WORK REQUIRED: Starting at the first line of the data below, write out each line exactly until you reach the line containing "Starting nanobody, numbered", and include that line too.

SUPPLIED RECORDS:
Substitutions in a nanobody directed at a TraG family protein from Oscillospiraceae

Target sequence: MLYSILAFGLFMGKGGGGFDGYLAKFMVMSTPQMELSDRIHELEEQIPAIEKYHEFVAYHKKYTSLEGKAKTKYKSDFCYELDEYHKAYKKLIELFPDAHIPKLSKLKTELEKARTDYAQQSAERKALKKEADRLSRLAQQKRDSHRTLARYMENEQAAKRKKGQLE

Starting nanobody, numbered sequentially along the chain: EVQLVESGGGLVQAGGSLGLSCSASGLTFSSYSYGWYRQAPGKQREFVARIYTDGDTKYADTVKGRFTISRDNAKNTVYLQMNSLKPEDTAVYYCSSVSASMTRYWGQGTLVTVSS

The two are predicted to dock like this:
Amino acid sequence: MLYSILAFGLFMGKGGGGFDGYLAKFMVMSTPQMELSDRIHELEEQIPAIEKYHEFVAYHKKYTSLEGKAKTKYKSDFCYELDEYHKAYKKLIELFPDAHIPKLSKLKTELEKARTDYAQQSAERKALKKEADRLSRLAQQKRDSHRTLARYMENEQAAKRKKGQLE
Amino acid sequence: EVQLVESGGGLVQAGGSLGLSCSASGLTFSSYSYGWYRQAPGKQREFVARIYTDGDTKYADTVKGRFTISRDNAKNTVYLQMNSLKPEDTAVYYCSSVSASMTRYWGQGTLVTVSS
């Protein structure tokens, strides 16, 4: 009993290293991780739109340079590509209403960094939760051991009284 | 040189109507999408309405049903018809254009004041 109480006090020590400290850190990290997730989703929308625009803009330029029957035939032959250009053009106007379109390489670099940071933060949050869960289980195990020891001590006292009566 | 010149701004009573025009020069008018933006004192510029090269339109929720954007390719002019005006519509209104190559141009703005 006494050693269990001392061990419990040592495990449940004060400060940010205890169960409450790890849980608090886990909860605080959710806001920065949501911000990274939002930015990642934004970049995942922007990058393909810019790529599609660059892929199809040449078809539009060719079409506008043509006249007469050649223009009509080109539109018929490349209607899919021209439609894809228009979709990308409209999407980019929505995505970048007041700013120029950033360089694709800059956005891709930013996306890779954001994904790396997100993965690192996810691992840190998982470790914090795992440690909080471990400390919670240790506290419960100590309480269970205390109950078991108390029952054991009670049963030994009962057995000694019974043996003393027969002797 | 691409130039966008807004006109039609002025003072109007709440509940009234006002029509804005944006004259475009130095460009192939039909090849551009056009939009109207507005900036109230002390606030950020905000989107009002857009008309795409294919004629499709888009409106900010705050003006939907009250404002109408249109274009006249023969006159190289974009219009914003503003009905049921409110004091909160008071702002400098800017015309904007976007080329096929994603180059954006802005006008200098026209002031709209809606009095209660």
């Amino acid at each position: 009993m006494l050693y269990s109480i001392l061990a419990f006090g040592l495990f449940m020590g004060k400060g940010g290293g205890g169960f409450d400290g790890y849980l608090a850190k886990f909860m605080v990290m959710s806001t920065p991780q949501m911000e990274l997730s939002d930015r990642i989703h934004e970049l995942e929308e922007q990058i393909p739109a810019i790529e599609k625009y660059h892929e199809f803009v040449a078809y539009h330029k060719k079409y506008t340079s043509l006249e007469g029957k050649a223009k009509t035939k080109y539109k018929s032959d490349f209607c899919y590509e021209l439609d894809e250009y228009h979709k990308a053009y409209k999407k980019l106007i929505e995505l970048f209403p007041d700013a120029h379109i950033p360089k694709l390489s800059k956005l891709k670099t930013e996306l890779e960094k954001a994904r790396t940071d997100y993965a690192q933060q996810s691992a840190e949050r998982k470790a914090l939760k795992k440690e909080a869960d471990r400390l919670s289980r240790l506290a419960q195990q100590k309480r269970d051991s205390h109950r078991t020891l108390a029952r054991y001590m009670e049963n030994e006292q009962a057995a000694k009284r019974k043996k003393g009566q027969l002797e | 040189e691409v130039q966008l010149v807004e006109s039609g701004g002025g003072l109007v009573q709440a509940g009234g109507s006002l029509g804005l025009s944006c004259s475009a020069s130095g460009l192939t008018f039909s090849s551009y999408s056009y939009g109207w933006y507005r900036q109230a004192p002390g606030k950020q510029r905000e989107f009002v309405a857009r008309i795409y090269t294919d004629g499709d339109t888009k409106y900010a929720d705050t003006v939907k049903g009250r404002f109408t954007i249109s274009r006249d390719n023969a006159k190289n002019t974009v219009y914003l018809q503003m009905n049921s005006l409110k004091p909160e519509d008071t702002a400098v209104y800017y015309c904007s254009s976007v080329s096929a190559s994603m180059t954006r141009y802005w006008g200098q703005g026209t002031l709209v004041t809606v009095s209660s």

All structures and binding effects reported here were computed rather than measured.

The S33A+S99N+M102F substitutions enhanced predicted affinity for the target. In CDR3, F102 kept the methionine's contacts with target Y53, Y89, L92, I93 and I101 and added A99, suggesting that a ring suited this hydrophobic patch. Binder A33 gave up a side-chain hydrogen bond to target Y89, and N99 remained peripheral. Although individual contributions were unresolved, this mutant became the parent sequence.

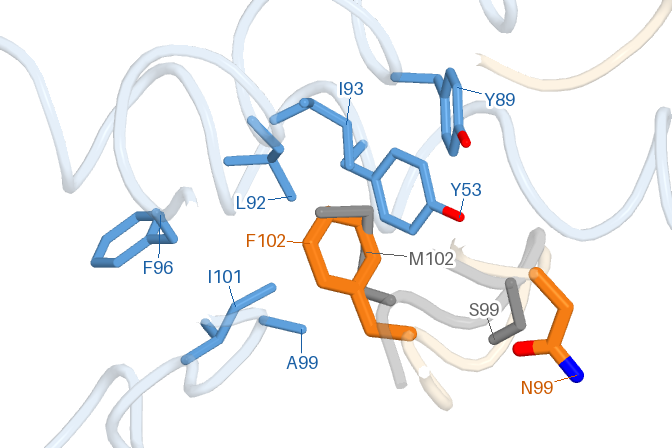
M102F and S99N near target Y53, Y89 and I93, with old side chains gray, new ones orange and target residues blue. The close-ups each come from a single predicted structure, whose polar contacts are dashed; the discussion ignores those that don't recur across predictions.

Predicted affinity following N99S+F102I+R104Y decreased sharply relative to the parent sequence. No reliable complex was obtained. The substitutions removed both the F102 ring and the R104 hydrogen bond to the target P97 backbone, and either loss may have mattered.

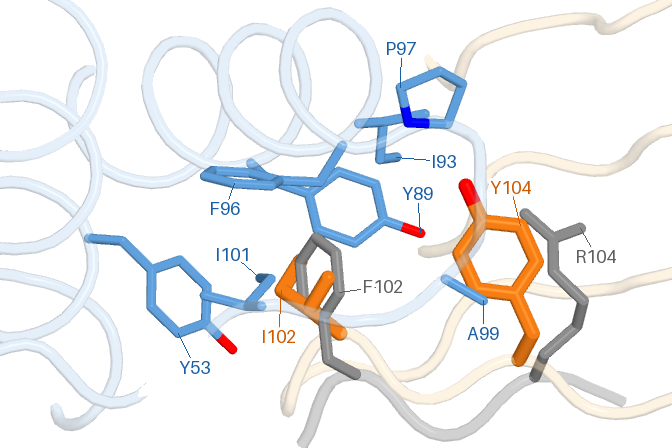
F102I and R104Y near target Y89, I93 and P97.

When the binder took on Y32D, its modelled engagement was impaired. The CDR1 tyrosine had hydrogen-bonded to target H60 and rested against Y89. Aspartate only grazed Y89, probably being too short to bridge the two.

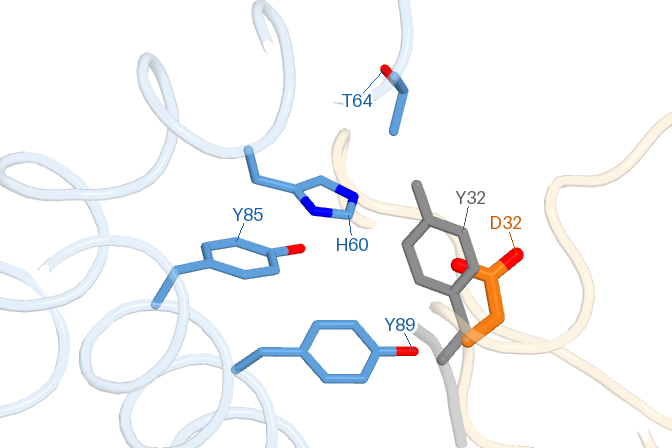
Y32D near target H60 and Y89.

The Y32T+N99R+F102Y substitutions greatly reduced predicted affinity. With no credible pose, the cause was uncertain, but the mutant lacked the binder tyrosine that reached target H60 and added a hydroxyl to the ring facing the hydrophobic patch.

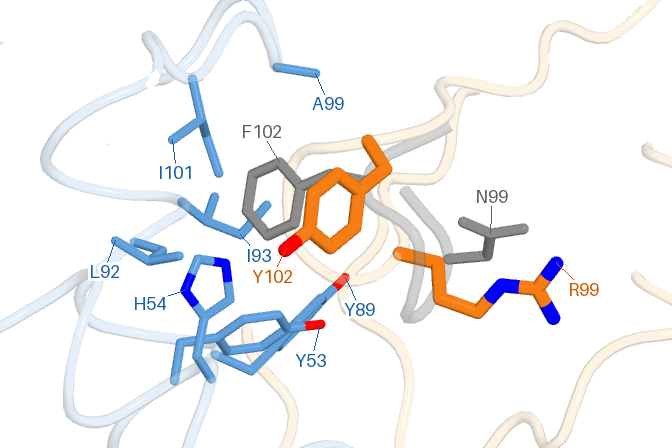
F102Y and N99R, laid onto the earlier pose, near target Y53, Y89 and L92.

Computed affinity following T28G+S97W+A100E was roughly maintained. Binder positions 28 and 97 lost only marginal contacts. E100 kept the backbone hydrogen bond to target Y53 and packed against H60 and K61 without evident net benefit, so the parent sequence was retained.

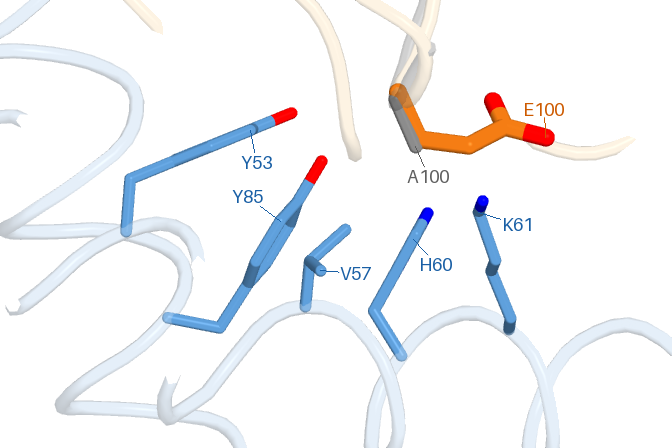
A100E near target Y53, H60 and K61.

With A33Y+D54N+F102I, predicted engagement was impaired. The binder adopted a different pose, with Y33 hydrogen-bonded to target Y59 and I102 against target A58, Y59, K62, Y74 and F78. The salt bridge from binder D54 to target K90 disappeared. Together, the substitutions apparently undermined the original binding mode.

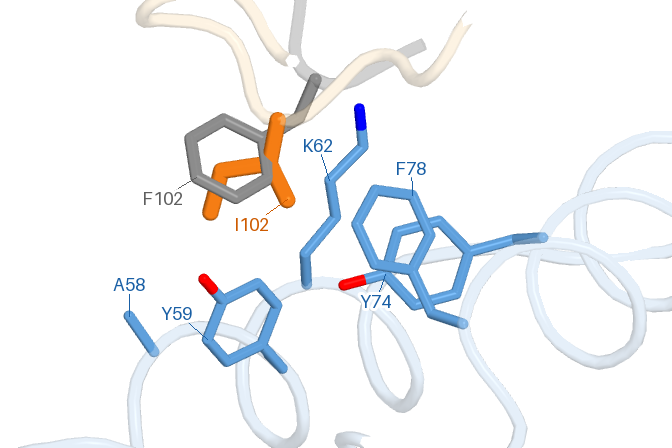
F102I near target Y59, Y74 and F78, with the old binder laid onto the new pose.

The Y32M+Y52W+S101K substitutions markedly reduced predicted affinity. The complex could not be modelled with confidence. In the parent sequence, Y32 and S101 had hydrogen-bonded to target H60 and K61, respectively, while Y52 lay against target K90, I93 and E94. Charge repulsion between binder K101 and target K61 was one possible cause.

RESPONSE FOR THIS EXERCISE:
Substitutions in a nanobody directed at a TraG family protein from Oscillospiraceae

Target sequence: MLYSILAFGLFMGKGGGGFDGYLAKFMVMSTPQMELSDRIHELEEQIPAIEKYHEFVAYHKKYTSLEGKAKTKYKSDFCYELDEYHKAYKKLIELFPDAHIPKLSKLKTELEKARTDYAQQSAERKALKKEADRLSRLAQQKRDSHRTLARYMENEQAAKRKKGQLE

Starting nanobody, numbered sequentially along the chain: EVQLVESGGGLVQAGGSLGLSCSASGLTFSSYSYGWYRQAPGKQREFVARIYTDGDTKYADTVKGRFTISRDNAKNTVYLQMNSLKPEDTAVYYCSSVSASMTRYWGQGTLVTVSS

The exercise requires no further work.